Building the business case for resilience – HIRAM at Highways UK

On 5th February 2014, storms severely damaged the railway line along the South Devon coast, causing significant disruption to road and rail passengers as all rail services west of Exeter were suspended for two months to allow reconstruction of the line.

In this week’s behind the scenes look at the Local Authority Hub at Highways UK on 6-7 November 2019, I report on what I’ve learnt from Jon Munslow, South Gloucestershire Council, and Chair of the LGTAG National Highways Asset Management board, about how the 2014 storm led the South West Highways Alliance to develop the Highways Infrastructure Resilience Assessment Model, or, HIRAM Decision Support tool that helps build the business case for resilience.

Jon points out that for busy highway asset management teams, it might not be immediately obvious how HIRAM can help with the day job. We face the challenge of years of long-term funding decline for maintenance. Yet we are also experiencing how severe weather is damaging our ageing infrastructure, with increasing frequency, and that the financial costs and economic impacts of repair / rebuilding can be significant.

Through the inspirational story of HIRAM’s development, we will explore how this affordable, open source tool helps you identify the parts of your network at risk from severe weather, and justify the case for investment to mitigate that risk.

But first, back to winter 2013/14…

The Transport Resilience Review, published in 2014 states: ‘Over the winter of 2013/14 we experienced some of the most extreme weather across the UK that had been seen for many years. The succession of storms brought the highest winter rainfall across southern England since records began in 1766, resulting in widespread flooding, and extensive wind and coastal damage.’

There has been little let up since. Local authorities up and down the country, as Category 1 responders under the Civil Contingencies Act 2004, have been hard hit by more severe and frequent severe weather events year on year.

 

Economic impacts of not Investing in transport resilience

A key observation in the 2014 Resilience Review was that ‘the economic rationale for investing in transport resilience is currently poorly developed and needs to be strengthened’.

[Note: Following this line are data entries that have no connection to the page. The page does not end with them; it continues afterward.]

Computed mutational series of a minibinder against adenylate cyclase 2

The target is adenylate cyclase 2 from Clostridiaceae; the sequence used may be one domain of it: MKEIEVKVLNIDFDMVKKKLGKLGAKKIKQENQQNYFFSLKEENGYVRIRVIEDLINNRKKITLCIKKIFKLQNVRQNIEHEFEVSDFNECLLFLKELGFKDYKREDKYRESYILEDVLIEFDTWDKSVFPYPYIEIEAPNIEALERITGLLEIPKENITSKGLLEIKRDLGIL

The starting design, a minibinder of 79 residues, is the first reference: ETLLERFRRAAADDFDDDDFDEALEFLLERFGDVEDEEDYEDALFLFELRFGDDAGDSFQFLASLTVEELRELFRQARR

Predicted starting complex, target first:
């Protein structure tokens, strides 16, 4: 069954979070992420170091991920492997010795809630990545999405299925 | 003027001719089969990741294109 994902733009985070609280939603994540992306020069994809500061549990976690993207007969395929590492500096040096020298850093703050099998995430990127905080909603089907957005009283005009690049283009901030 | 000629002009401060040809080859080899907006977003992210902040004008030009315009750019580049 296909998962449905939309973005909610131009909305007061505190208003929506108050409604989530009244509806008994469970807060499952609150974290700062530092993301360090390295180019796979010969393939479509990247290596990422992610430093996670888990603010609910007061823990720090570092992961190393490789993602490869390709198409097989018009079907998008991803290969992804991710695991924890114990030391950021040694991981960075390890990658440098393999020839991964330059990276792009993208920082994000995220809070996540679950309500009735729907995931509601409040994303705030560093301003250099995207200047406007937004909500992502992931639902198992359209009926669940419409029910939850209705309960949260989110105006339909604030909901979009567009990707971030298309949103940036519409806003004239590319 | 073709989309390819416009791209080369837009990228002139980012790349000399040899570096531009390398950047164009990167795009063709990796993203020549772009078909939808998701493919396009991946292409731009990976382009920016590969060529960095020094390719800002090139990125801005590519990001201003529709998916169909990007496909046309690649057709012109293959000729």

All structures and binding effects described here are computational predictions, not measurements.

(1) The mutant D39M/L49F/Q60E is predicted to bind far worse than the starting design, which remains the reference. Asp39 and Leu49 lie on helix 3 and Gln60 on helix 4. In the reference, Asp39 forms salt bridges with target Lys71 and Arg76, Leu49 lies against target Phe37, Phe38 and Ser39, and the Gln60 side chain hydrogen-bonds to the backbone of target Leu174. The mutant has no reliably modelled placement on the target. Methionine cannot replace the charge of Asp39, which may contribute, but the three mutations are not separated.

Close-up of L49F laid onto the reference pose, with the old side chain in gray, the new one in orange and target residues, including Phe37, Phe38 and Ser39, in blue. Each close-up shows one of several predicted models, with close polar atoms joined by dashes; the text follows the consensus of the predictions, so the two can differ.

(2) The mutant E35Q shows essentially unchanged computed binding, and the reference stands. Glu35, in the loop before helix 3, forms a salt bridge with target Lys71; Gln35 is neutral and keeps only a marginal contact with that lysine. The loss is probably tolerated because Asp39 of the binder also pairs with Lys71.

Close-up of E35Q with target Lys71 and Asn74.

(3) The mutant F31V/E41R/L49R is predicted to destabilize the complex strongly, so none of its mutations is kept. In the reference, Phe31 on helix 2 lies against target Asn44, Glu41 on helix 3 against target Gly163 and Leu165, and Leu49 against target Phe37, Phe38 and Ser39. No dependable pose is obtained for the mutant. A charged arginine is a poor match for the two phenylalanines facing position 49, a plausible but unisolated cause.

As reported by the Environment Agency in their 2016 report on the Costs and Impacts of the winter 2013 to 14 floods, ‘The total economic damages for England and Wales from the winter 2013 to 2014 floods were estimated to be between £1,000 million and £1,500 million, with a best estimate of £1,300 million. Residential properties suffered the greatest proportion of flood damages, with 25% of total damages occurring to this sector (best estimate of £320 million incurred by 10,465 properties).’

The significant economic impact of the two-month closure of the rail line at Dawlish, and costly repair of damage to the road network was felt first hand by many of the 14 South West Highway Alliance authorities.

This experience meant they wanted to be better prepared for future events. The question was — how to do that?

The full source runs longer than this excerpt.